> WORK TASK:
From the entries below, please output exactly the lines starting at the one containing "Binder substitution D33->K, with" and ending at the one containing "Binder substitution L59->V", both included.

> RECORDS TO USE:

++++

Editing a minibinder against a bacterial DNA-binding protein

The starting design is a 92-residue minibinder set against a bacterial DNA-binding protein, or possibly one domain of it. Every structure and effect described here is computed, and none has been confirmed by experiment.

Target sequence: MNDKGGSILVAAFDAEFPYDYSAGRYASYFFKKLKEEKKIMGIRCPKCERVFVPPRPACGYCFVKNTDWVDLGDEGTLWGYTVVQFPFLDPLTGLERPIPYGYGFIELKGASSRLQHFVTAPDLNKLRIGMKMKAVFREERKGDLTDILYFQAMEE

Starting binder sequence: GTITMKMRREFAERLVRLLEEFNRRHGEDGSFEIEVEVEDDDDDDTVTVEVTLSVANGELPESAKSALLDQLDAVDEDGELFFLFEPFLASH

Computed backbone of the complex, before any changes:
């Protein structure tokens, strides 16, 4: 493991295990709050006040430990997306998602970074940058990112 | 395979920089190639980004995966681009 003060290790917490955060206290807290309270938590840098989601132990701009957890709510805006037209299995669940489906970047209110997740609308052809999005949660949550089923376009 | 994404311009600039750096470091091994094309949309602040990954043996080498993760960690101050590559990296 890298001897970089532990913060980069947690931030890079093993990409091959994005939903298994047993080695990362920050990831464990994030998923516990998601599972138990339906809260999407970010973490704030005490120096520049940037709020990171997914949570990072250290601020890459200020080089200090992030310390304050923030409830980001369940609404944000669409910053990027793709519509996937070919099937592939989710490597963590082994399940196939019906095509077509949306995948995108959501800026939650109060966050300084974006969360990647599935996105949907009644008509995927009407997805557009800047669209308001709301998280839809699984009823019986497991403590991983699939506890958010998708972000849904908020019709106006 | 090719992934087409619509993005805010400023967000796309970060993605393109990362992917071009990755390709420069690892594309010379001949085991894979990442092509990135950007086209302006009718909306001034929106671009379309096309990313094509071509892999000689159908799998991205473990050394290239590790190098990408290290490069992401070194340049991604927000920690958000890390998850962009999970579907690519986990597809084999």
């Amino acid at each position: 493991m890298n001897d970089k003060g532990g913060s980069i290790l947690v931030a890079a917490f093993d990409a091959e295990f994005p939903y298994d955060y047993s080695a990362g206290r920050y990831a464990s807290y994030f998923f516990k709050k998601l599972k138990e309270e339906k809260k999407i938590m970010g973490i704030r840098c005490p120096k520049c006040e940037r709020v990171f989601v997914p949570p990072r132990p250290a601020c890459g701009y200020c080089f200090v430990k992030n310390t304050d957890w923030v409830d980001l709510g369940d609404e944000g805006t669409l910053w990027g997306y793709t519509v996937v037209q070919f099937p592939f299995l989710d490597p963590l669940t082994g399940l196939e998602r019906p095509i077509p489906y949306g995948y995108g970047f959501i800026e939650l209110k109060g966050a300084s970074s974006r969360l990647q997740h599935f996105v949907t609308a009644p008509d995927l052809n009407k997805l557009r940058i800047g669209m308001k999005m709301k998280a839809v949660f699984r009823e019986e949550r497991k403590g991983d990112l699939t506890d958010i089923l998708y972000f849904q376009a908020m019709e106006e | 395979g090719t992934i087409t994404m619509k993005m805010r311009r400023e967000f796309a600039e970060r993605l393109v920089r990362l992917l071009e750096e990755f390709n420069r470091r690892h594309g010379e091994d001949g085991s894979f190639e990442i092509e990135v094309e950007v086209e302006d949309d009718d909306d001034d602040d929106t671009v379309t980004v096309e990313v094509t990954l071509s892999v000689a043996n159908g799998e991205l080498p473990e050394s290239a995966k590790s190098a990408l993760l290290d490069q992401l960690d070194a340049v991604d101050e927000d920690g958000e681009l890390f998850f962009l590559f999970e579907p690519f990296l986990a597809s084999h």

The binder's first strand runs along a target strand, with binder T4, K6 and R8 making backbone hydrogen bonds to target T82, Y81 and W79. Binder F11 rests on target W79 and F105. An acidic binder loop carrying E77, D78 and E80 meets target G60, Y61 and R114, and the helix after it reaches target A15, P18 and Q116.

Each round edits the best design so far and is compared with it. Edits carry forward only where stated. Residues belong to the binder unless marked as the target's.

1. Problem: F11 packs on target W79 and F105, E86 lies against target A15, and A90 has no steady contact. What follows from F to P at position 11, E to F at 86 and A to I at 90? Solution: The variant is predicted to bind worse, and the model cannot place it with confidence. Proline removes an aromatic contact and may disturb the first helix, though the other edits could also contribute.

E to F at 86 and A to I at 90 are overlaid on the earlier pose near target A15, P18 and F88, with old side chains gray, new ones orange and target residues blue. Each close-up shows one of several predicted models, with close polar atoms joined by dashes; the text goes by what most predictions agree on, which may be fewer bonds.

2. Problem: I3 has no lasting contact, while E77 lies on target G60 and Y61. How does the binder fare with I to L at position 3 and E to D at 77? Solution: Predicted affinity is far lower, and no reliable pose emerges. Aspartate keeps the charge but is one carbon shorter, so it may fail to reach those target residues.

++++

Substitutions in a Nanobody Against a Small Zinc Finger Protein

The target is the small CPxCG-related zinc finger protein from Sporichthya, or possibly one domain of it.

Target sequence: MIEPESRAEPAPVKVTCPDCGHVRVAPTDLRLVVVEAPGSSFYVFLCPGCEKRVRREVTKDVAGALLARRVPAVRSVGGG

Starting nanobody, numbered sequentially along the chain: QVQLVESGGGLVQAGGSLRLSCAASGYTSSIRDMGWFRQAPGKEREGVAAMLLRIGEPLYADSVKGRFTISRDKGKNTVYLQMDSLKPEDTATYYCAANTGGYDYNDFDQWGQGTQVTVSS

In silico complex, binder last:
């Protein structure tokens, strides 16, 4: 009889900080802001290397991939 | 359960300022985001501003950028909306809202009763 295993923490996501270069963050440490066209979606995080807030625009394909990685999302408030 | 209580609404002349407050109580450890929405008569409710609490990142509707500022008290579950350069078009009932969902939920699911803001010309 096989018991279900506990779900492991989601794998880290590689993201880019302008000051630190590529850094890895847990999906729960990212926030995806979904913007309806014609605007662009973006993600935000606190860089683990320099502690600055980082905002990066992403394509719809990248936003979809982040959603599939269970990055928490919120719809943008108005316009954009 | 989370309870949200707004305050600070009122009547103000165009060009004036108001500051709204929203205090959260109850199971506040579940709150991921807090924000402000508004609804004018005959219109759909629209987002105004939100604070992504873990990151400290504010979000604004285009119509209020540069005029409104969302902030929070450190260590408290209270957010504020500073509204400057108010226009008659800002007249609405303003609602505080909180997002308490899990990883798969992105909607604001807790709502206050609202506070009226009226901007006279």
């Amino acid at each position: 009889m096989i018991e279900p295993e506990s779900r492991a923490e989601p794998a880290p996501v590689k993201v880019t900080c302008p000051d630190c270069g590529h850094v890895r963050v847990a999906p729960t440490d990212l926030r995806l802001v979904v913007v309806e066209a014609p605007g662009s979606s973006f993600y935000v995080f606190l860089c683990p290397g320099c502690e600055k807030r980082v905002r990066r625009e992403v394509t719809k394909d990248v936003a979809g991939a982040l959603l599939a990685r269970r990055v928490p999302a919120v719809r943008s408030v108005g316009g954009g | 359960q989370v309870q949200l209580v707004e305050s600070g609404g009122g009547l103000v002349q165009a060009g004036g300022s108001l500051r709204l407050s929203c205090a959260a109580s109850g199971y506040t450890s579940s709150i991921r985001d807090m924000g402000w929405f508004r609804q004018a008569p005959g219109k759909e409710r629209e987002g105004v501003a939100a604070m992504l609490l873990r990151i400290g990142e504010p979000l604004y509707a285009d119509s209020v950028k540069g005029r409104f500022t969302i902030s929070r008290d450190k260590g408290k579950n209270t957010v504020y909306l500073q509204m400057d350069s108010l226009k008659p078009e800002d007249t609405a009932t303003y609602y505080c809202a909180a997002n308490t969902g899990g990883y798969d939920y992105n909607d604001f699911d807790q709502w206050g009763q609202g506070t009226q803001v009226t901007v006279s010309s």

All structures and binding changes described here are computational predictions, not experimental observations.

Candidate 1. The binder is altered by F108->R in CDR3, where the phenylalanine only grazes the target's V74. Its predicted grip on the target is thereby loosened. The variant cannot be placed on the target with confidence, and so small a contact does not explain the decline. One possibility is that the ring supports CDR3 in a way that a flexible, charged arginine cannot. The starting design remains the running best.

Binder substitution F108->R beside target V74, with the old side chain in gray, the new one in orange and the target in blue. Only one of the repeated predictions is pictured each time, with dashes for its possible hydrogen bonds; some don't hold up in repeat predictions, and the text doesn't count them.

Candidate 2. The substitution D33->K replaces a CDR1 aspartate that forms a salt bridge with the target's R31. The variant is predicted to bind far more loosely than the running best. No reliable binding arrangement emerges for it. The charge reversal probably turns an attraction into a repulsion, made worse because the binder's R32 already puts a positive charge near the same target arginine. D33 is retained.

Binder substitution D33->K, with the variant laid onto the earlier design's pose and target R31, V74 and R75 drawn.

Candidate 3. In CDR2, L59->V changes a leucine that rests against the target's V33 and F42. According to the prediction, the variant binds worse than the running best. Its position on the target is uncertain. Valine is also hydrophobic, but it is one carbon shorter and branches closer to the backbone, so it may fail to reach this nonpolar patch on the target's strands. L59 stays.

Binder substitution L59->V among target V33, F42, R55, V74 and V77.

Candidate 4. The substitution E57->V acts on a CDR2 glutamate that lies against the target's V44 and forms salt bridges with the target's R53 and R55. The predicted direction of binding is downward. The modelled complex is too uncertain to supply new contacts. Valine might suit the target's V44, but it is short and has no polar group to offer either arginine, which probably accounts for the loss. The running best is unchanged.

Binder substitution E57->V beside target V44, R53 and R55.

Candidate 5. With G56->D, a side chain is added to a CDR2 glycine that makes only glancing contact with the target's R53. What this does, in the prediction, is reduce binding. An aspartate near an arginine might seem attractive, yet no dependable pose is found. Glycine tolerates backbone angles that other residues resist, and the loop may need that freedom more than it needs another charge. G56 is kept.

++++

> TASK RESULT:
Binder substitution D33->K, with the variant laid onto the earlier design's pose and target R31, V74 and R75 drawn.

Candidate 3. In CDR2, L59->V changes a leucine that rests against the target's V33 and F42. According to the prediction, the variant binds worse than the running best. Its position on the target is uncertain. Valine is also hydrophobic, but it is one carbon shorter and branches closer to the backbone, so it may fail to reach this nonpolar patch on the target's strands. L59 stays.

Binder substitution L59->V among target V33, F42, R55, V74 and V77.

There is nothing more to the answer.